Entries taken from a collection:
-=-=-=-=-
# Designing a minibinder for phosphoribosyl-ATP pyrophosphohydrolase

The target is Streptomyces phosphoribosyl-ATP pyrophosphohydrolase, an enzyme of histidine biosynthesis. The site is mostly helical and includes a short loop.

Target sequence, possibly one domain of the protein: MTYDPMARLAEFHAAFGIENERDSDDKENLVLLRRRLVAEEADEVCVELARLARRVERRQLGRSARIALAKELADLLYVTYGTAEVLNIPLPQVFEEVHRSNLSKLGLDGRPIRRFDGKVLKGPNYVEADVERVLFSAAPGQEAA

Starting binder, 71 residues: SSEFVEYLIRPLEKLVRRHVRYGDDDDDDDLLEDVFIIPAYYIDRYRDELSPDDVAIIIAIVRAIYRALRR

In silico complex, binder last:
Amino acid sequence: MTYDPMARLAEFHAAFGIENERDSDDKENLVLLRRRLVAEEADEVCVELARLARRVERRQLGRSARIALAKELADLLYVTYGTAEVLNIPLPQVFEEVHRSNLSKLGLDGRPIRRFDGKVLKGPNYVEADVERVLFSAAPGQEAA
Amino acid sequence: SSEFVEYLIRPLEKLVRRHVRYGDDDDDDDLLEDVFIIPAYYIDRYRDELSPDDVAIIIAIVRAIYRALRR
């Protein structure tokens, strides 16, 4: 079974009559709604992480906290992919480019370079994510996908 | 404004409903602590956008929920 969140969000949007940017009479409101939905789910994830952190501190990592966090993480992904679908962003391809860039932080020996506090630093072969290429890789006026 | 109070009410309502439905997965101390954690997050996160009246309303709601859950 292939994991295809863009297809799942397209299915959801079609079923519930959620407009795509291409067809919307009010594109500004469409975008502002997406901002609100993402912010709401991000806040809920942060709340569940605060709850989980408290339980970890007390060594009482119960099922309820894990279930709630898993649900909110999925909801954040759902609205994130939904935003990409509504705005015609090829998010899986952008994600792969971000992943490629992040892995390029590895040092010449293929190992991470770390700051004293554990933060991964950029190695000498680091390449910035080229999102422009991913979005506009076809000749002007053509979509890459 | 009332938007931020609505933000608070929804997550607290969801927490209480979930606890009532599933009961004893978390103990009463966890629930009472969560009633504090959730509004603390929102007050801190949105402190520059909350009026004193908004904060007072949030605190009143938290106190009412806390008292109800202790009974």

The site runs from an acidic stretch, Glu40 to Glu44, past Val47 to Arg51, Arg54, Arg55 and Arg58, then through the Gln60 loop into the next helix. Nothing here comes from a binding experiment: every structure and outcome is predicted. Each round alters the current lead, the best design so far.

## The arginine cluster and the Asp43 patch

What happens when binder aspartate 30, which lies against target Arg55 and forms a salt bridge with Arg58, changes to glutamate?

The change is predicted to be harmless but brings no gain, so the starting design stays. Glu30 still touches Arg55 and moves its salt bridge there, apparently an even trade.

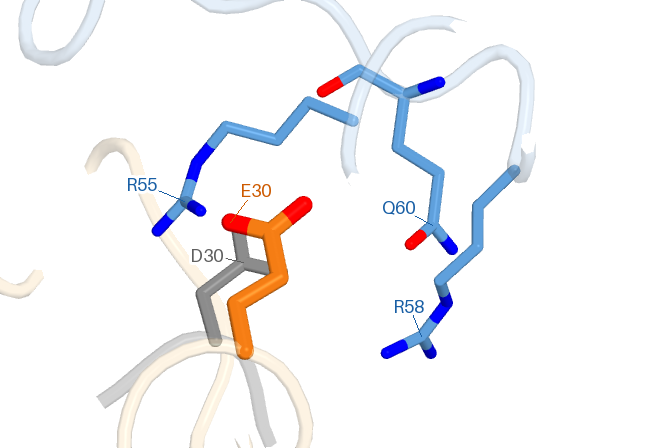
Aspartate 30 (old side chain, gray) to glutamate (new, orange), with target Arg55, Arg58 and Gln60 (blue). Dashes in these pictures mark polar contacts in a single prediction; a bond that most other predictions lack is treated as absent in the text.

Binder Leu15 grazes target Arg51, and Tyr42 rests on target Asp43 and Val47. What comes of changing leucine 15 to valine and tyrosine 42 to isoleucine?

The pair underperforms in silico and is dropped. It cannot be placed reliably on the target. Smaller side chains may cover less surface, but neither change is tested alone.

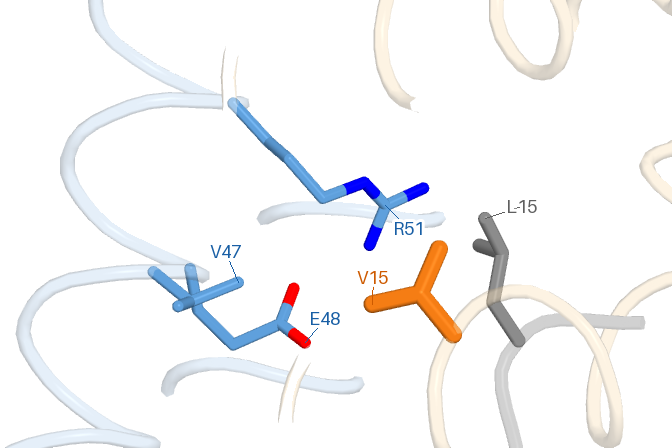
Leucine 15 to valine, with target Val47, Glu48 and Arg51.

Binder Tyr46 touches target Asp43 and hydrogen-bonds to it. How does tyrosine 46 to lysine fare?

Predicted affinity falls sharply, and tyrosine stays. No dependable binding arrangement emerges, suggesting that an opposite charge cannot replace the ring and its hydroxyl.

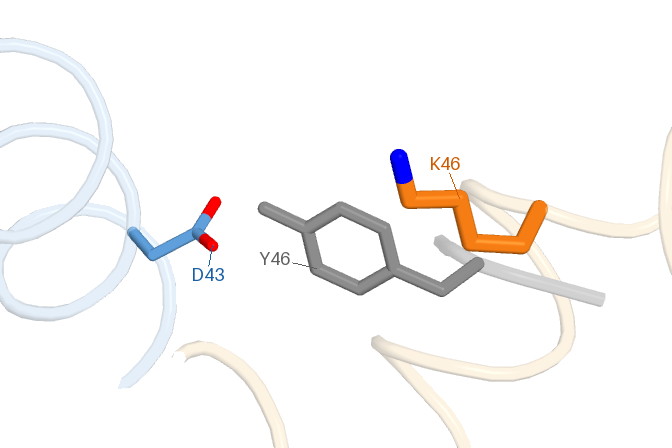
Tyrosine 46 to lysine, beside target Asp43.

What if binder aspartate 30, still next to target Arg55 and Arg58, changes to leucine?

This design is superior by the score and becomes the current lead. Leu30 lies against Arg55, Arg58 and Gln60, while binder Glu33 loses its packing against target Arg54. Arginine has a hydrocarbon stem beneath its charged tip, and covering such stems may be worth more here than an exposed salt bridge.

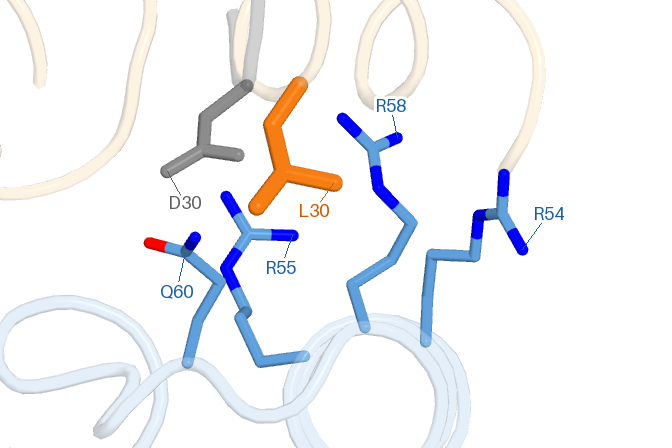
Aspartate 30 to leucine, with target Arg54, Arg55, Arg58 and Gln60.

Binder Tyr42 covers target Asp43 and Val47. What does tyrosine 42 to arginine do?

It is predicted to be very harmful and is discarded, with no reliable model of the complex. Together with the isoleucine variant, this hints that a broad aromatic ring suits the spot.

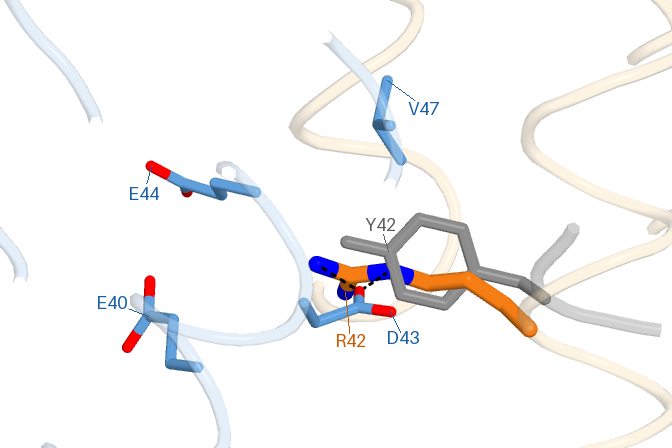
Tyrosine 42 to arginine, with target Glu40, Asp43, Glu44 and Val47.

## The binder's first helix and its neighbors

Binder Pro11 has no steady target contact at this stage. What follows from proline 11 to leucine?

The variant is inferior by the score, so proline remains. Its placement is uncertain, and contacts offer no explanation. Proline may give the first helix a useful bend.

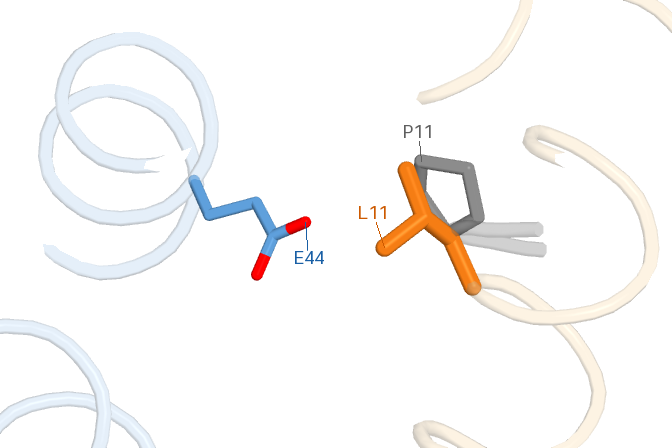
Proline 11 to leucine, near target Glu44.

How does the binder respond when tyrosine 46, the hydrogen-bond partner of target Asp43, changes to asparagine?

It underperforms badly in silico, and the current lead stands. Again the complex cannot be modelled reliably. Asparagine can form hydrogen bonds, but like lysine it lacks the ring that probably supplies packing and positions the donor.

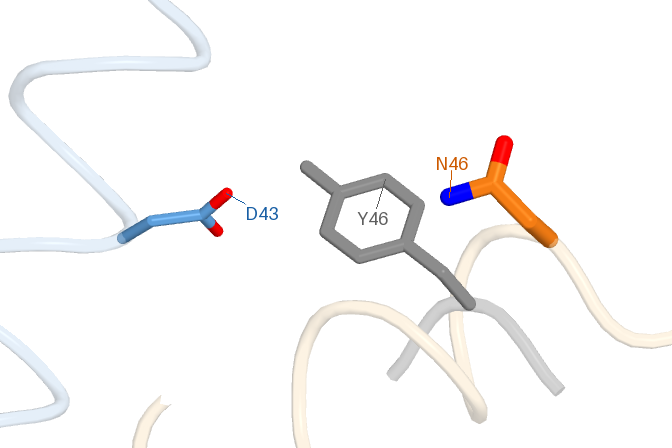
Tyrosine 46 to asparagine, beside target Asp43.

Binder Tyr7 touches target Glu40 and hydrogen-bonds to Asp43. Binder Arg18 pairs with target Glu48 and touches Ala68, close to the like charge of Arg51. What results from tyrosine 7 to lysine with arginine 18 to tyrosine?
-=-=-=-=-
### Task requirements
Spot every line in the entries that includes the word "variant", and copy each one out.

### Your response
It is predicted to be very harmful and is discarded, with no reliable model of the complex. Together with the isoleucine variant, this hints that a broad aromatic ring suits the spot.
The variant is inferior by the score, so proline remains. Its placement is uncertain, and contacts offer no explanation. Proline may give the first helix a useful bend.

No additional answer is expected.